Aradan geçen zamanda sınavlar bitmişti ve okulun sonları yaklaşıyordu. Çalışacak ders olmadığından bende çok sevdiğim kitaplara sarmıştım. Uzun tenefüslerde yemeğimi alır, bahçede kuytu bir ağaç gölgesi bulur ve yemeğimi yerken kitabımı okumaya devam ederdim. Sıra arkadaşım iyiydi, hoştu ama boştu. Ders anlamında ne kadar donanımlı olsa da sosyallikten de bir o kadar uzaktı. Bende derslerimi düşünürdüm, deli gibi ders çalışırdım ama bu kızın asosyallik durumu insana cinnet getirtecek kadar fazlaydı. Bazen bahçeye bile kolundan çekerek çıkarırdım.

Yine böyle günlerden biriydi. İkimiz de kitaplarımıza gömülmüş bahçede okuyorduk.
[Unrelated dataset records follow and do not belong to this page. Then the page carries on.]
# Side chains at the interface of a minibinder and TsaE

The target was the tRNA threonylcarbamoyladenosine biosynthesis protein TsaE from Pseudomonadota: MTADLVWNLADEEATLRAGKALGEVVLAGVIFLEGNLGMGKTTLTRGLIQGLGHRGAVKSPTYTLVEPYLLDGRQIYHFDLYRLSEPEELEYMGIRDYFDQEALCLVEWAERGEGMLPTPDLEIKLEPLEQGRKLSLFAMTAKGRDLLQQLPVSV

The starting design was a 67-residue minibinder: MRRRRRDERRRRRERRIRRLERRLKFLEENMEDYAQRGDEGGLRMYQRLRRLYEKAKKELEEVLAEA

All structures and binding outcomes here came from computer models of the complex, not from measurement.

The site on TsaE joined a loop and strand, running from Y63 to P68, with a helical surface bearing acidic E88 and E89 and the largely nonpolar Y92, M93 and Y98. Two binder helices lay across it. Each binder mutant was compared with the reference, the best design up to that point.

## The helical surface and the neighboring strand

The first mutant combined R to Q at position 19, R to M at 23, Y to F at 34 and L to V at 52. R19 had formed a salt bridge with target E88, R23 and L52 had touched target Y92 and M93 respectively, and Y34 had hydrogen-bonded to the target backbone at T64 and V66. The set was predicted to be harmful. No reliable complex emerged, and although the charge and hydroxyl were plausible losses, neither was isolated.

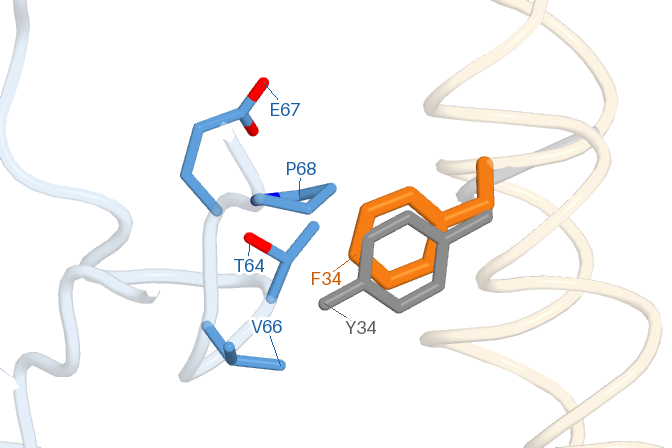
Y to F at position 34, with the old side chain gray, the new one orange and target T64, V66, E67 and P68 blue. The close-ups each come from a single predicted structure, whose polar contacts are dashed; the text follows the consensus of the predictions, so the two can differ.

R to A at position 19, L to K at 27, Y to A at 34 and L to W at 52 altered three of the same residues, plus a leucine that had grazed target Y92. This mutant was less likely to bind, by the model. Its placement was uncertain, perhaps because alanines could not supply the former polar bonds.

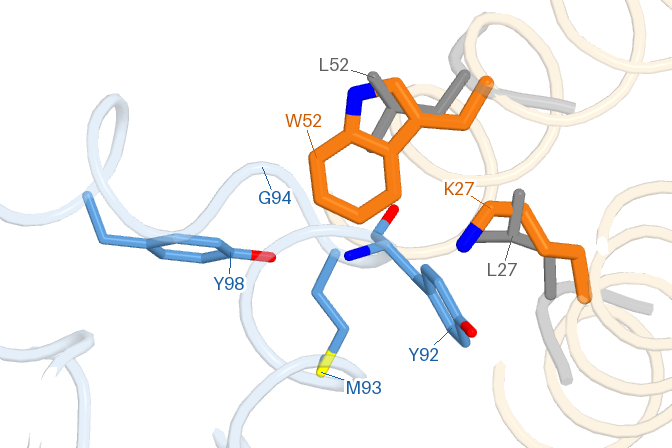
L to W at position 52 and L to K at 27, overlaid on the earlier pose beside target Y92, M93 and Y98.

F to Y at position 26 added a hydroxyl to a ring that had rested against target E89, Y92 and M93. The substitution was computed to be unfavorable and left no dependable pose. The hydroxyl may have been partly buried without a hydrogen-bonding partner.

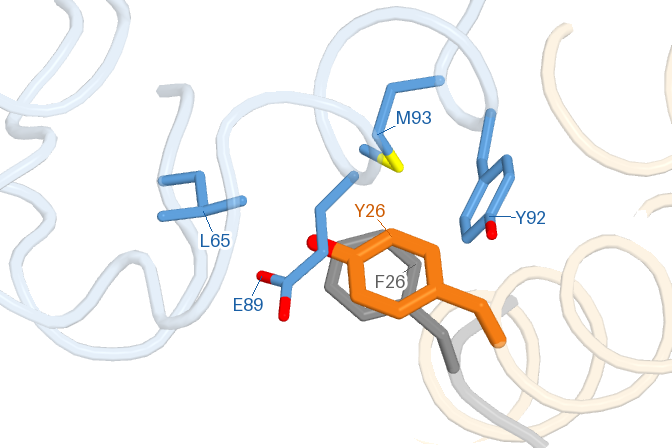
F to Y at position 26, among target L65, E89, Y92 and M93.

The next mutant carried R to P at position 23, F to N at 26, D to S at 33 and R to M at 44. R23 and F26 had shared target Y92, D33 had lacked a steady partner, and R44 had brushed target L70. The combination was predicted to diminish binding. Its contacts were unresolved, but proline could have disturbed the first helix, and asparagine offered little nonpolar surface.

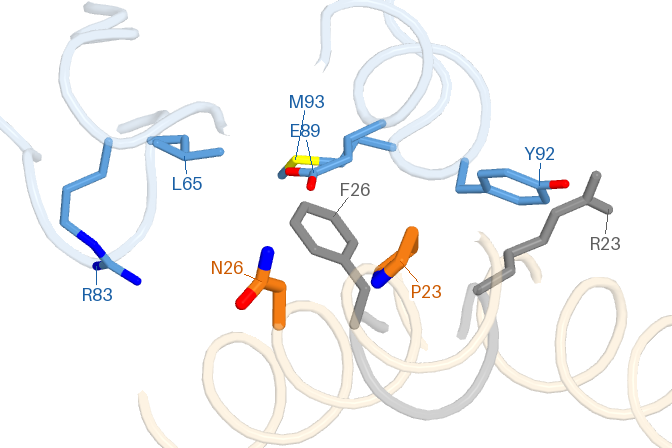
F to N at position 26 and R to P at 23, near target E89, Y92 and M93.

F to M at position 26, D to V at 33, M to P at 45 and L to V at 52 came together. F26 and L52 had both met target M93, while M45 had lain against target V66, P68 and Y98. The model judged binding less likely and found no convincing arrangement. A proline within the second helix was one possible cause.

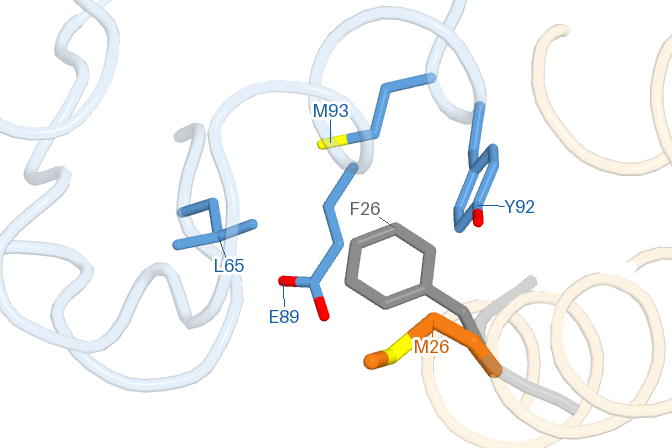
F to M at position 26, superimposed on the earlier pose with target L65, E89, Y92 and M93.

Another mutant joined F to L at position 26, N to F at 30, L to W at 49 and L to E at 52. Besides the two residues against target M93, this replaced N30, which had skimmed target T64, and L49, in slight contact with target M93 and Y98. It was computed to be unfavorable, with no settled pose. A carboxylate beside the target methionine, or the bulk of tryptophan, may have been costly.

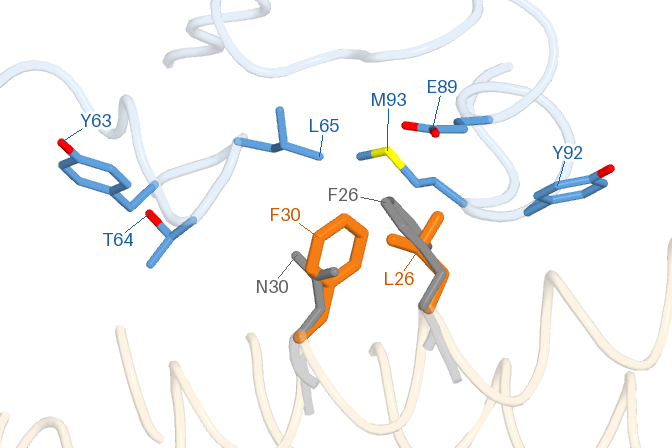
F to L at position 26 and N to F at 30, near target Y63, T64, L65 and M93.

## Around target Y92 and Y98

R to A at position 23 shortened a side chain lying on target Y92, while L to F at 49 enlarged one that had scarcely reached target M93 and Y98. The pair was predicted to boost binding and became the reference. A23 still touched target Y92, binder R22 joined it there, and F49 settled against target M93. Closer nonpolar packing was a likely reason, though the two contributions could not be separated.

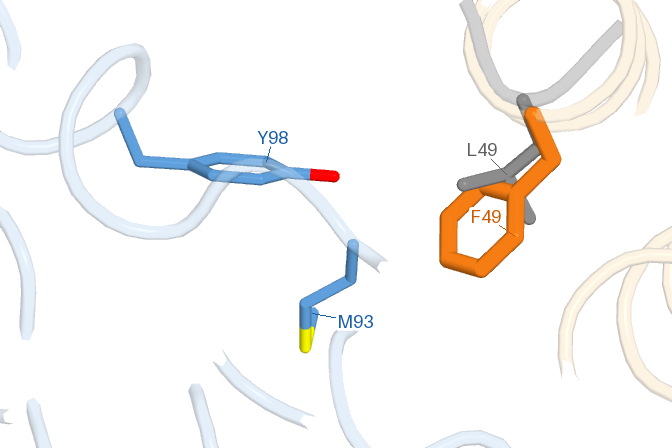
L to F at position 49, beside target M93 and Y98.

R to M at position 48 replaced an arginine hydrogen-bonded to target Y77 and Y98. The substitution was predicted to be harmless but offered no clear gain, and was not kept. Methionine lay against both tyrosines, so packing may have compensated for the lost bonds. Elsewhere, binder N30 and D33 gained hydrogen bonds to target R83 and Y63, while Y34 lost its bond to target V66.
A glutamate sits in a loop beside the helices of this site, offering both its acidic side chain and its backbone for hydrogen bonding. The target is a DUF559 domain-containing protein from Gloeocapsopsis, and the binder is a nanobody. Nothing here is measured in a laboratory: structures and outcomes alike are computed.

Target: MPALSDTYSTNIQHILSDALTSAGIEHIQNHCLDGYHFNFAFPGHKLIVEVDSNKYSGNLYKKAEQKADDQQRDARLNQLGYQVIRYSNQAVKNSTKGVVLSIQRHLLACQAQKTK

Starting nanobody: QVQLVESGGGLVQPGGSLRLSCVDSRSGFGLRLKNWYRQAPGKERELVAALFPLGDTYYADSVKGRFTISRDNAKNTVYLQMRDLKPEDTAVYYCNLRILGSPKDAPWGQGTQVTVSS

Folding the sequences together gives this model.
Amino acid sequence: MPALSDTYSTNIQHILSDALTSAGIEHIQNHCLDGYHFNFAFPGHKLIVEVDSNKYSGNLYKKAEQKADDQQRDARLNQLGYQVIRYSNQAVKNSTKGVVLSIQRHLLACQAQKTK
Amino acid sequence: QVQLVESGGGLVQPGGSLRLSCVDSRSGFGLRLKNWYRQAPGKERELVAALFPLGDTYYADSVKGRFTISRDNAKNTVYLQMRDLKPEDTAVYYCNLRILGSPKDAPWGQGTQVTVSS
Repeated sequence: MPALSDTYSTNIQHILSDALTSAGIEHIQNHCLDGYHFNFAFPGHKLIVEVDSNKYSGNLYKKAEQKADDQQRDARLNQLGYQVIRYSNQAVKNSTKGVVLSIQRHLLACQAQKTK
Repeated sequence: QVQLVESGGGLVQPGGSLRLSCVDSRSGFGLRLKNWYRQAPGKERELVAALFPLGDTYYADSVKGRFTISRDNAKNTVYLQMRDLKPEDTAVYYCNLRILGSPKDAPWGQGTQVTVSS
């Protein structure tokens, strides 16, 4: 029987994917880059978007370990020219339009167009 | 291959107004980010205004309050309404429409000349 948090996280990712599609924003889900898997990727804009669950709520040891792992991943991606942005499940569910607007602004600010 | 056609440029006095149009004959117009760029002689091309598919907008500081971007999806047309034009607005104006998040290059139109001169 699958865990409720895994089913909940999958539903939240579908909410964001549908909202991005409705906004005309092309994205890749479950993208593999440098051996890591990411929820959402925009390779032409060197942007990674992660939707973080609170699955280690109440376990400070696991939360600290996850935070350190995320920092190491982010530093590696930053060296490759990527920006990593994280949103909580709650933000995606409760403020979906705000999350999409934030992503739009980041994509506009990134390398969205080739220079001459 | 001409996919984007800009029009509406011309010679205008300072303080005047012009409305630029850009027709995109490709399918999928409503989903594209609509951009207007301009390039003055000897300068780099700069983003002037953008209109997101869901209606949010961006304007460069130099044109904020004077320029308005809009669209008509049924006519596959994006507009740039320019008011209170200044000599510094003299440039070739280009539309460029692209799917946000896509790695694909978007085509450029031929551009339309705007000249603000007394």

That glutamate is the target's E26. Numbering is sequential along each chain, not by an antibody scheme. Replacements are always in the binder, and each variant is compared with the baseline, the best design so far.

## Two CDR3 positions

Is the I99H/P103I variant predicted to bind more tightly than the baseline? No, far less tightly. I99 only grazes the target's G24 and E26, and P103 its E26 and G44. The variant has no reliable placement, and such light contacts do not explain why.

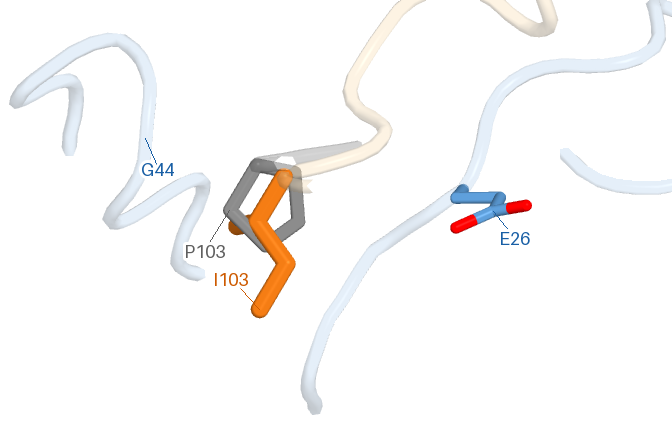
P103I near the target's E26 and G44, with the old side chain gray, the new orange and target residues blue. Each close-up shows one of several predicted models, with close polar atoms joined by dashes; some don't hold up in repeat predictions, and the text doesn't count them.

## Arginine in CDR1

Birden karşımda gördüğüm ayakkabılarla dikkatim dağıldı ve gelen kişinin yüzüne baktım. O gelmişti. Görmezlikten geldim. Benimle hiç muhatap olmadan sıra arkadaşımla konuşmaya başladı. Benimle olduğu kadar sıra arkadaşımla da araları iyiydi. Hatta annesiyle daha da iyiydi. Sene sonu yaklaştığından bir piknik düzenleyeceklerini söylüyordu. Kalbim yine hızlanmıştı ama kimseye belli etmeden normal davranmaya çalışıyordum. Kitabımı okumaya devam ederken onlar programı yaptılar. Kim görse kitap okuyordum ama zaten okuduğumda söylenemezdi. Kafa mı kalmıştı? O da bunun gayet iyi farkındaydı. Sıra arkadaşımın annesi aşırı sosyal bir kadındı ve kızıyla alakası yoktu. O da zaten annesinin de pikniğe mutlaka gelmesi gerektiğinin üstüne basıyordu. Kadında şeytan tüyü vardı ve anlaşamadığı kimse yoktu. Her daim her yerdeydi. Arkadaşım annesiyle konuşacağını ve mutlaka gelmek isteyeceğini söyledi. Konuşmaları bittiğinde beni yine görmezden gelerek yanımızdan ayrıldı. 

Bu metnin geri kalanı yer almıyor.